Here’s the real problem with imposter syndrome:
Not even a steady flow of evidence of your abilities can counter your brain’s argument that you’re really a low-down, dirty scammer. Even if other people assure you that you’re cool, smart, pretty, talented, fast, funny, et al., it only agitates the feeling that you’re pulling the wool over their poor, innocent eyes. Sincere compliments make you feel worse about yourself, not better. Because: look at you pulling a con job on these sweet, doe-eyed folks, you shyster!
Imposter syndrome is not rational. You cannot combat it with reason, logic, or evidence.
So what’s a girl to do if imposter syndrome is exactly the thing holding her back?
Pull a con on your brain. That’s what.
You heard me.
If your brain is convinced that you’re rotten at everything in the world and that you’re nothing but a no good charlatan, quit fighting it. Use these trickster powers that your brain has attributed to you to dupe your gullible gray matter!
Here’s what I did.
I said, “Wow, brain. You are so right. I’ve convinced all of my clients that I’m a capable writer. I must be the best fraud in the world! If I’m this good at trickery, who knows what I could accomplish?”
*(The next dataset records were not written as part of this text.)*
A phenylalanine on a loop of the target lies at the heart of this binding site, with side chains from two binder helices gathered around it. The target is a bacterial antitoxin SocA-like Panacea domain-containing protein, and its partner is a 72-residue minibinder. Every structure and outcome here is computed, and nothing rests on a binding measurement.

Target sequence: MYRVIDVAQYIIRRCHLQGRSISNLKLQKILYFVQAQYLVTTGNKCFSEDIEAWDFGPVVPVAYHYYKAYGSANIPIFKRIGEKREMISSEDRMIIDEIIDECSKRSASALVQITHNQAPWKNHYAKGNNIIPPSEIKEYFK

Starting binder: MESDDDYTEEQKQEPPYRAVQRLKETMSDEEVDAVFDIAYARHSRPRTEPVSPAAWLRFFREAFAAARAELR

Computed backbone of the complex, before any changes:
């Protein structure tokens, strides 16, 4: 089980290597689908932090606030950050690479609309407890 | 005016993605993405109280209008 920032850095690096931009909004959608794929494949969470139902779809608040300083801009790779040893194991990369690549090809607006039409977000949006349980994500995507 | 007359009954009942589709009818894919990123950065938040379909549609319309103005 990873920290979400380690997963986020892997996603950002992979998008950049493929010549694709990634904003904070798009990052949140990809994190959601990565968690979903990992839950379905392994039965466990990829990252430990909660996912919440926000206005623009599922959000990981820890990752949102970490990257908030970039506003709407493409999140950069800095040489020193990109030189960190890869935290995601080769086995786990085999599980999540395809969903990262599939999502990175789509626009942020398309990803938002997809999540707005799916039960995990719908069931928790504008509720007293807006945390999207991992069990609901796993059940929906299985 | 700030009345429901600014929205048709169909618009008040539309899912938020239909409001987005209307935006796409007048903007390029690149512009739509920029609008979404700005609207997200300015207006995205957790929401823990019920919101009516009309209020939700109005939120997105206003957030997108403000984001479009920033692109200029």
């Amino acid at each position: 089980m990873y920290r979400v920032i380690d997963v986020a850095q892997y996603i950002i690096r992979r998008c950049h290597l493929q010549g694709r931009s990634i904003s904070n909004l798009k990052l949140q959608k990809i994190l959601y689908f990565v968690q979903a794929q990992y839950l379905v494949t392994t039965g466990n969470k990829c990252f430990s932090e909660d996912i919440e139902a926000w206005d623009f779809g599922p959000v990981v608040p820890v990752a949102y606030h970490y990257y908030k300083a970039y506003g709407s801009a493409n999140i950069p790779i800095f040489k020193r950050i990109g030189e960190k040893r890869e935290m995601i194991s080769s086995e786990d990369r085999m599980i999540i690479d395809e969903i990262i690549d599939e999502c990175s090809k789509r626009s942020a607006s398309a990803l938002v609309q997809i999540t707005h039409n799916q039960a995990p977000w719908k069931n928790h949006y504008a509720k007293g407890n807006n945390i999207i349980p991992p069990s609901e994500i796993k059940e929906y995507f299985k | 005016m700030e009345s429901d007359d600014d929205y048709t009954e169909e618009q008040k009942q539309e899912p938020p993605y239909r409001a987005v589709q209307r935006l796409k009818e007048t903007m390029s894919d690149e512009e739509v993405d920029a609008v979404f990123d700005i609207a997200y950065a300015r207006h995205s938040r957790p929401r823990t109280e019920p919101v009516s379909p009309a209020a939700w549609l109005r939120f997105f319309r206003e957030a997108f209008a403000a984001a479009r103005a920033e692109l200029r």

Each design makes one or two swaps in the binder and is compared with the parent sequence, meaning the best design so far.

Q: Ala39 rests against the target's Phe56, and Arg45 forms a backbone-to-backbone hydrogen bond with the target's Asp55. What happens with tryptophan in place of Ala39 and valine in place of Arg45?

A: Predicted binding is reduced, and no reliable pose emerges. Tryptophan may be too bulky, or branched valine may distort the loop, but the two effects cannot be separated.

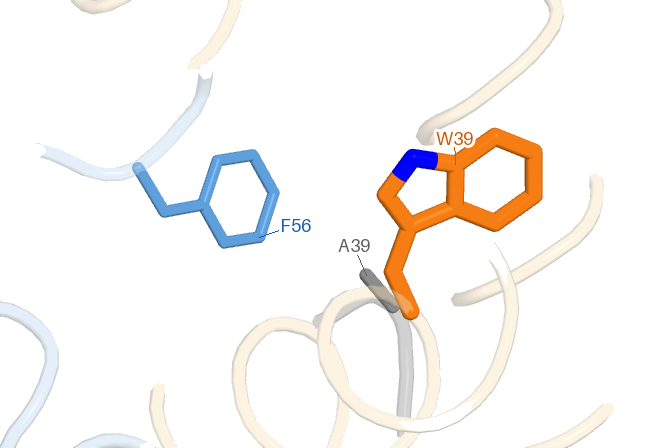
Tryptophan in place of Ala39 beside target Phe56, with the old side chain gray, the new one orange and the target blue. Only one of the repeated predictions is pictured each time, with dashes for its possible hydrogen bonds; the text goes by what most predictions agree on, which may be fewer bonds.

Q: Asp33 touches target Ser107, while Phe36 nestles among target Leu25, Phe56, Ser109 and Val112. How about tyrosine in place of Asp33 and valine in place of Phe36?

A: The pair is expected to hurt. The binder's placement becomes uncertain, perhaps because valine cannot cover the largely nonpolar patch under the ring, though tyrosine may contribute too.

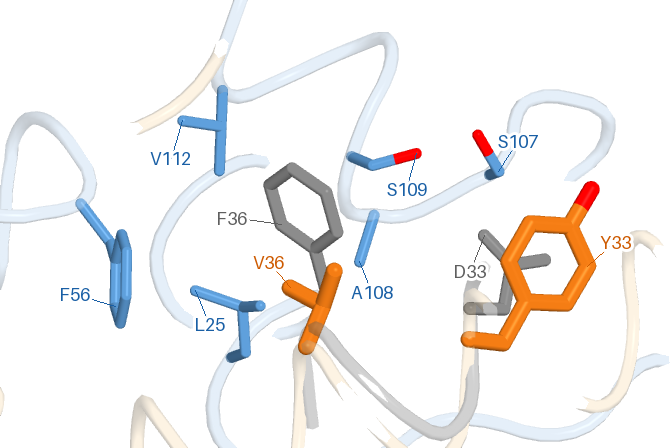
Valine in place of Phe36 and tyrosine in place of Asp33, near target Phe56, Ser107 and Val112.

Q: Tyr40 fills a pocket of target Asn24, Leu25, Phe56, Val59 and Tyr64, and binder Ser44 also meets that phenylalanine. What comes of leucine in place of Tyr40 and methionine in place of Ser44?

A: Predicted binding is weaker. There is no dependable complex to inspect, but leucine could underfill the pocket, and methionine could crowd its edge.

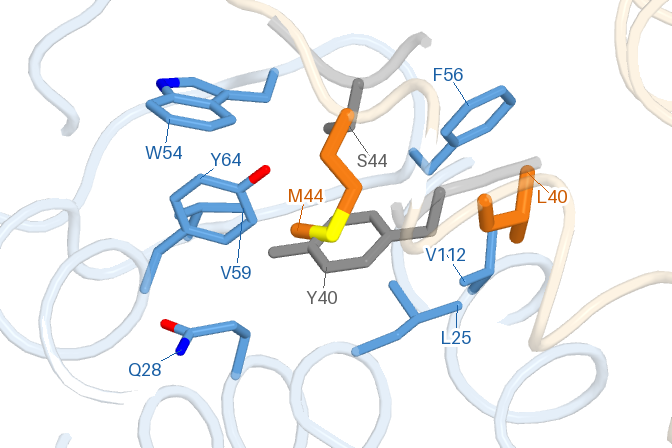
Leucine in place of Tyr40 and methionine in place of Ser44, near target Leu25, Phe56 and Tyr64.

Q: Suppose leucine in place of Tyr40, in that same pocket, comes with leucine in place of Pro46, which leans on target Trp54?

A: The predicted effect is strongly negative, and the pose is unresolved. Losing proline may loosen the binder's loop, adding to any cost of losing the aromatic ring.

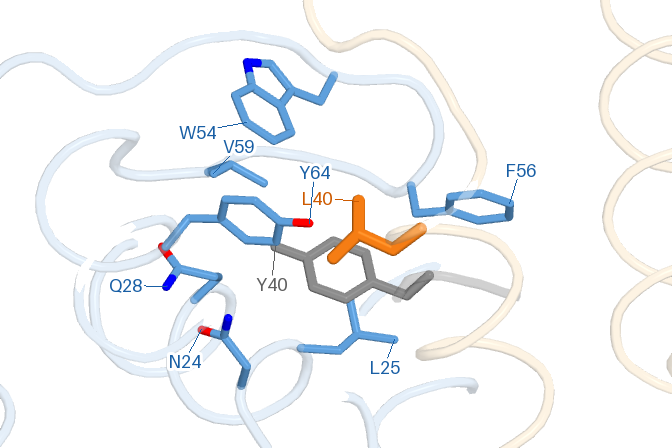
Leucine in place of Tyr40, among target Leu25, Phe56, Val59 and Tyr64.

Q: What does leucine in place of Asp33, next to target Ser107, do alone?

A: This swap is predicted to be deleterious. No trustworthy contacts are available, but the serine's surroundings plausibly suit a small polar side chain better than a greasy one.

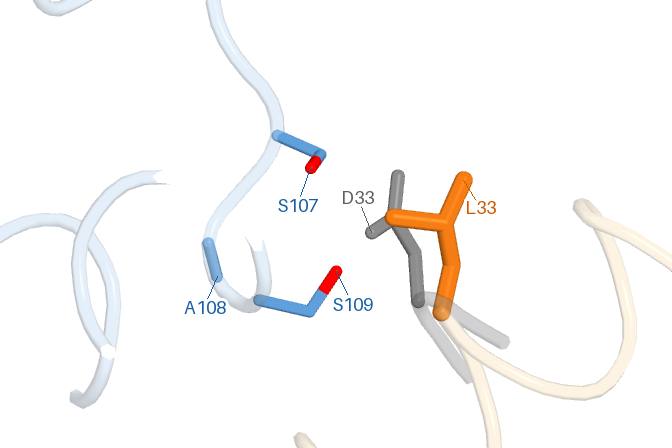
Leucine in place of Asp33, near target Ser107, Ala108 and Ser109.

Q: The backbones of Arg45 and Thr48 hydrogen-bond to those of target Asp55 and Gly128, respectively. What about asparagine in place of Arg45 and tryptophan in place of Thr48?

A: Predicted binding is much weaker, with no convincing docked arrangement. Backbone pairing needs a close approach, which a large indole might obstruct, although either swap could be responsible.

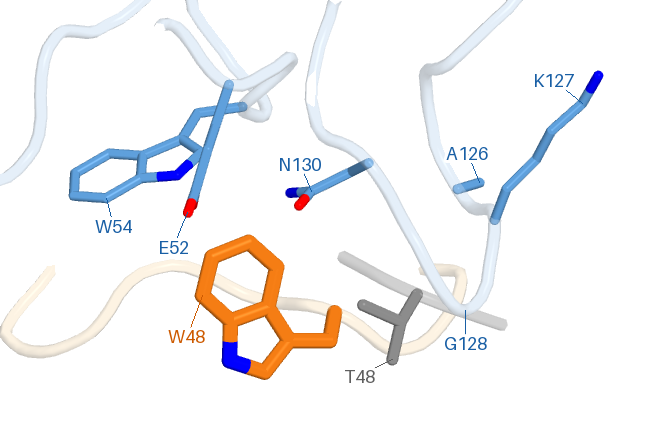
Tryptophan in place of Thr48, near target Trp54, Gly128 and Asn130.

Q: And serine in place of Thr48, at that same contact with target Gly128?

My brain did not know how to respond. It really wasn’t prepared for this curveball.
So I used its confusion to start building my confidence on that one absurd idea: I must be really good at pretending to be something I’m not. Look at me over here, tricking all these shills into thinking I’m a writer.
Over time, my brain gave up. I was using its weakness against it! I’d outwitted my own thinker!
Just a teensy bit of confidence – even ill-placed confidence – may get you nervy enough to try new things (like writing novels and moving aboard sailboats) that scared you before. And if it requires a little innocent chicanery, well, your brain’s already accused you of it anyway. May as well enjoy yourself. ๐
This seems all too familiar! My latest tactic is to remind myself that I don’t have to be great at anything that’s been done before because I’m really good at being something different. My skill is the act of ingenuity!
Ready to put this mission into action!
I love this >> My skill is the act of ingenuity! <<
Thank you for directing me to this post! I think I am on the brink of seeing imposter syndrome as a ruse for not doing the work (Blush). Getting the website to public-not-perfect has shown me that I genuinely love to write and am willing to deal with technology to do so.